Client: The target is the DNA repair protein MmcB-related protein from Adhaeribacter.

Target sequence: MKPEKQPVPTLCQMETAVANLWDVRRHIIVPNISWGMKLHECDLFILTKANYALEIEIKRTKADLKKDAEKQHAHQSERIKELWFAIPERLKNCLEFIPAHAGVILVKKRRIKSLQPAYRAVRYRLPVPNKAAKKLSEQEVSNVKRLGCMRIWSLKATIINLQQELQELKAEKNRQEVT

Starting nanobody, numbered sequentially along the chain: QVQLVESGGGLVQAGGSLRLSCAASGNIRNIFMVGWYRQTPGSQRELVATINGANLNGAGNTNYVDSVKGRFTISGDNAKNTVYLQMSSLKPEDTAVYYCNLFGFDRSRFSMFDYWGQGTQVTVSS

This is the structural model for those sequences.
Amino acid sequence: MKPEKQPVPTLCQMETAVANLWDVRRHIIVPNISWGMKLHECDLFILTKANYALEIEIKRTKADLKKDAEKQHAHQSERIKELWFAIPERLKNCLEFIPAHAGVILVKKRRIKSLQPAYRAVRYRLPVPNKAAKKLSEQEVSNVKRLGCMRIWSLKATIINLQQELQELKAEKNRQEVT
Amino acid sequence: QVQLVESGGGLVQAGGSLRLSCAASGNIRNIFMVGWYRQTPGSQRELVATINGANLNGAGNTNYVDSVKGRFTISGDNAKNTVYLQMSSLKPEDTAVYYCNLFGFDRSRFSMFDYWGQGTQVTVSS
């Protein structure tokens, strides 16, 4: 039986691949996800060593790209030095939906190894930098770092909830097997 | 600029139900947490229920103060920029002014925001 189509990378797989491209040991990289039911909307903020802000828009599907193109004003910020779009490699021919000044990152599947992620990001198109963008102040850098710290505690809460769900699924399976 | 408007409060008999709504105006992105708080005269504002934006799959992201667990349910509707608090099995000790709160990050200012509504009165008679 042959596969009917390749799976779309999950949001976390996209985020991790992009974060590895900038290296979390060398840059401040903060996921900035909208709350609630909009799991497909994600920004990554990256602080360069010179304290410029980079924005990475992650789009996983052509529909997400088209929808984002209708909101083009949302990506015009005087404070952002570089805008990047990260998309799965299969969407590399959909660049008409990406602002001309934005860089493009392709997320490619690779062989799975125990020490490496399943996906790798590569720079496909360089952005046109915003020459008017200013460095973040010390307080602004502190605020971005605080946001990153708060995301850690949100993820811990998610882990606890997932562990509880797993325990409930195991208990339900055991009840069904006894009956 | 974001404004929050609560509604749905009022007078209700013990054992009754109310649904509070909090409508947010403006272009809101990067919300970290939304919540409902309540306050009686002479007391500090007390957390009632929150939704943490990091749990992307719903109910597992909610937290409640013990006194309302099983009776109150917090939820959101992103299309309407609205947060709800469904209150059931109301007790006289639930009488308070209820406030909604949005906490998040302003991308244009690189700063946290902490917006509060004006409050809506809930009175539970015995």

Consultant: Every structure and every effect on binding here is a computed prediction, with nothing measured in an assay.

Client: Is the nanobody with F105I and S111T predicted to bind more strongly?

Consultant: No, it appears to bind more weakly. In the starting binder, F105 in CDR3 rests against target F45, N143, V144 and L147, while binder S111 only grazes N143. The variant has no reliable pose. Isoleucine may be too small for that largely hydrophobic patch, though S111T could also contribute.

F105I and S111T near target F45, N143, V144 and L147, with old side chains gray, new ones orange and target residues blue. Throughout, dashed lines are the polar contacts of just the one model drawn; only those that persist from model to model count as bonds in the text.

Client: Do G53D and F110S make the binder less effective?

☆ ☆ ☆

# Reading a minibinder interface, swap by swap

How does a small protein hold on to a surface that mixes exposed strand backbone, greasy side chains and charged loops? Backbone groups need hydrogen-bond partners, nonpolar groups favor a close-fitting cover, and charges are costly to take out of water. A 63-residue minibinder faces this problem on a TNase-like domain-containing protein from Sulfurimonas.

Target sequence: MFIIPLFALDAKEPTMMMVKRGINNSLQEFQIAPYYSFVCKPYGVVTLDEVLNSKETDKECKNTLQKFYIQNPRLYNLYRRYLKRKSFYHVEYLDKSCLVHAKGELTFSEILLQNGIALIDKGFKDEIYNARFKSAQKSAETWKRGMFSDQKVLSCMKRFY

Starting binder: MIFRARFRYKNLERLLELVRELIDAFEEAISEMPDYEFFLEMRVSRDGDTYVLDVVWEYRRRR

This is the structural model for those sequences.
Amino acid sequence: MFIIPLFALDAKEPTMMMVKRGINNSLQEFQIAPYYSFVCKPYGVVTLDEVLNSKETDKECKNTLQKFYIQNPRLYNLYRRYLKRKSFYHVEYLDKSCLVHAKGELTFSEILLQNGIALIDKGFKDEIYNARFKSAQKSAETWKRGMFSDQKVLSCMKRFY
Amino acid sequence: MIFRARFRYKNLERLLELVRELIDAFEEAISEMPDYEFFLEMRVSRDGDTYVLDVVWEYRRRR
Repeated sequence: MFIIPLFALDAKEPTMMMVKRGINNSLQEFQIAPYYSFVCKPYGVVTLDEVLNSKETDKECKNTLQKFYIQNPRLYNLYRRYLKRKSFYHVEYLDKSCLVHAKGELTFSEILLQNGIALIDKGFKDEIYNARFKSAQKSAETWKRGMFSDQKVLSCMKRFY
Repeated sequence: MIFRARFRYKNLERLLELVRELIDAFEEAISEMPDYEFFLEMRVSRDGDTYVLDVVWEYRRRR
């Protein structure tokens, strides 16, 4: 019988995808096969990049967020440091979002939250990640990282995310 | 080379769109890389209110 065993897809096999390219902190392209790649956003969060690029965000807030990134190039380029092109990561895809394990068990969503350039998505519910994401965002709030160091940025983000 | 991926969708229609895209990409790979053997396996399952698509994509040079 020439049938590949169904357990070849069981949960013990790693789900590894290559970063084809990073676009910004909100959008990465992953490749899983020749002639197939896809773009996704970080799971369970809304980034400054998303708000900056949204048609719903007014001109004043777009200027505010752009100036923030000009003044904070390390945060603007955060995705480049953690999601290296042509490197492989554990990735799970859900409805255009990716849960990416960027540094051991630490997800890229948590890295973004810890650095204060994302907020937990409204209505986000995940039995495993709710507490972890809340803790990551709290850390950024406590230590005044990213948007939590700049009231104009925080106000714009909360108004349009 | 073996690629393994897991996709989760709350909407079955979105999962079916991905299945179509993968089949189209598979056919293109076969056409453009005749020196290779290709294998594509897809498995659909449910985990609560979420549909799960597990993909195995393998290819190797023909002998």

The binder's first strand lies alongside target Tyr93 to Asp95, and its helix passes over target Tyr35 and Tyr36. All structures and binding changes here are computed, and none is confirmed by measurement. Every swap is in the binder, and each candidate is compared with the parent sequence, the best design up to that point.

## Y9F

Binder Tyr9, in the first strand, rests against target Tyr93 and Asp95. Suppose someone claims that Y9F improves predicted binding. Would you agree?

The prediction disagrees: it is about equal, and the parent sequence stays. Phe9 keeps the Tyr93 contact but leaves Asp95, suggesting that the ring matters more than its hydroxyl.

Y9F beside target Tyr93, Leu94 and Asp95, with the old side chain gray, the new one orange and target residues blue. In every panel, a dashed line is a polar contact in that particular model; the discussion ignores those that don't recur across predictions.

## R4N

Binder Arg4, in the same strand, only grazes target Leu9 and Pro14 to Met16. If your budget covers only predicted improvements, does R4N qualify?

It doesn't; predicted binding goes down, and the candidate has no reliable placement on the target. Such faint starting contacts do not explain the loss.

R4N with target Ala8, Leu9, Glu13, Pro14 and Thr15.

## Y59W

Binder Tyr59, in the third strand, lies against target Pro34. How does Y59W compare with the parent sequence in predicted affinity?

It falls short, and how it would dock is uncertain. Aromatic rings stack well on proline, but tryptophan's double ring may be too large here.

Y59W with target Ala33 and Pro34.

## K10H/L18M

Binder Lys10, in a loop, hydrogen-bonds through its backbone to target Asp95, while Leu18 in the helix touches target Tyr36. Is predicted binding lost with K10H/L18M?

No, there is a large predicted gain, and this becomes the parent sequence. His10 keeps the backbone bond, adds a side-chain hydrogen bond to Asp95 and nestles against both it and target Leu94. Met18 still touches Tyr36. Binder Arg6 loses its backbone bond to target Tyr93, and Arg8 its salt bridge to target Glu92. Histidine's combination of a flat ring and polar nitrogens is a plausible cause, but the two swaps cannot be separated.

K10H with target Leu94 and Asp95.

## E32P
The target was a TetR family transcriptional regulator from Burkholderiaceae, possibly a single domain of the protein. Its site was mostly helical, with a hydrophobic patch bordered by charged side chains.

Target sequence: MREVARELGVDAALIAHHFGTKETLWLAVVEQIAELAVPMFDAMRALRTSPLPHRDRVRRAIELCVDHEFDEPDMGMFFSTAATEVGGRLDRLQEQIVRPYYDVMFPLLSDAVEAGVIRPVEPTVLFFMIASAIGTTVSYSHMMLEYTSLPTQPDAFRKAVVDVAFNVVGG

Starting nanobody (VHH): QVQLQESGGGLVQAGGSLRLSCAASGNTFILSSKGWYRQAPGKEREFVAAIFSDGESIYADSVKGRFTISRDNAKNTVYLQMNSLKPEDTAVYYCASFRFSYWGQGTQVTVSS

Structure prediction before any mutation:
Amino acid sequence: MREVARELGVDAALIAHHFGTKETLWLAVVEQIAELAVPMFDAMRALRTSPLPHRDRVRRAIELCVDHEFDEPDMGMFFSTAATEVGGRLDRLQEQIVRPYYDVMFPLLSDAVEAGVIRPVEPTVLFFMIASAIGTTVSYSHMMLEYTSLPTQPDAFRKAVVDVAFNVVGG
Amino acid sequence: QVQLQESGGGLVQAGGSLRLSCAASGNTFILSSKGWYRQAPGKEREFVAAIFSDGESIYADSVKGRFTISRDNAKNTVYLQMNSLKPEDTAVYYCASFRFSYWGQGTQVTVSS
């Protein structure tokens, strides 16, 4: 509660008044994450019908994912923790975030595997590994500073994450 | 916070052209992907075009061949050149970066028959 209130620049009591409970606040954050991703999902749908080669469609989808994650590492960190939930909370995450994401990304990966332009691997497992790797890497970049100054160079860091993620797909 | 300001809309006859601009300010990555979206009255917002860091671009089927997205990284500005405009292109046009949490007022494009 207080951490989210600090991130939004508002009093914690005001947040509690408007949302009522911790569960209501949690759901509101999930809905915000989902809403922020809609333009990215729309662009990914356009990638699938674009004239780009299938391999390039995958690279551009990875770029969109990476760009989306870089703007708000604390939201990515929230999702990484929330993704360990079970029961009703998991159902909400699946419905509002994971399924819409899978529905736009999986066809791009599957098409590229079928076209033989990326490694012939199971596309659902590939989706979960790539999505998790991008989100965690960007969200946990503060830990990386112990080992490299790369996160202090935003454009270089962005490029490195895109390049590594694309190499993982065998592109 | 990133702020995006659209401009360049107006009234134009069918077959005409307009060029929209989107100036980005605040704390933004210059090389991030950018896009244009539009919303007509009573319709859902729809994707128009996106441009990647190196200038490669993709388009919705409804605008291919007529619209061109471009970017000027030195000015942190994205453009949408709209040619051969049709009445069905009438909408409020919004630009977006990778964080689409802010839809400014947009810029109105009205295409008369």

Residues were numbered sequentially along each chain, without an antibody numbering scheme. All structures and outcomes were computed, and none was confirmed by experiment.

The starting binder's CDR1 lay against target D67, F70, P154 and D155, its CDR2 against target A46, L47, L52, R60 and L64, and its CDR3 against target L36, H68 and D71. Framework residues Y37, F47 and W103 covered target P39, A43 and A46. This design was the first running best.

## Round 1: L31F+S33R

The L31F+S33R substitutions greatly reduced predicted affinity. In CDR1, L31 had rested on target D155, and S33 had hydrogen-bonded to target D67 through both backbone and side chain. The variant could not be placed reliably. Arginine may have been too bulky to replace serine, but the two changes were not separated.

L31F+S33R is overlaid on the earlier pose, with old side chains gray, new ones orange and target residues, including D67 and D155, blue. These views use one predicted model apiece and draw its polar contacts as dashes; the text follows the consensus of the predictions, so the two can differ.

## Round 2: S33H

☆ ☆ ☆

Across all of the records above, how many lines include the string "helix"? Answer with one number only.

2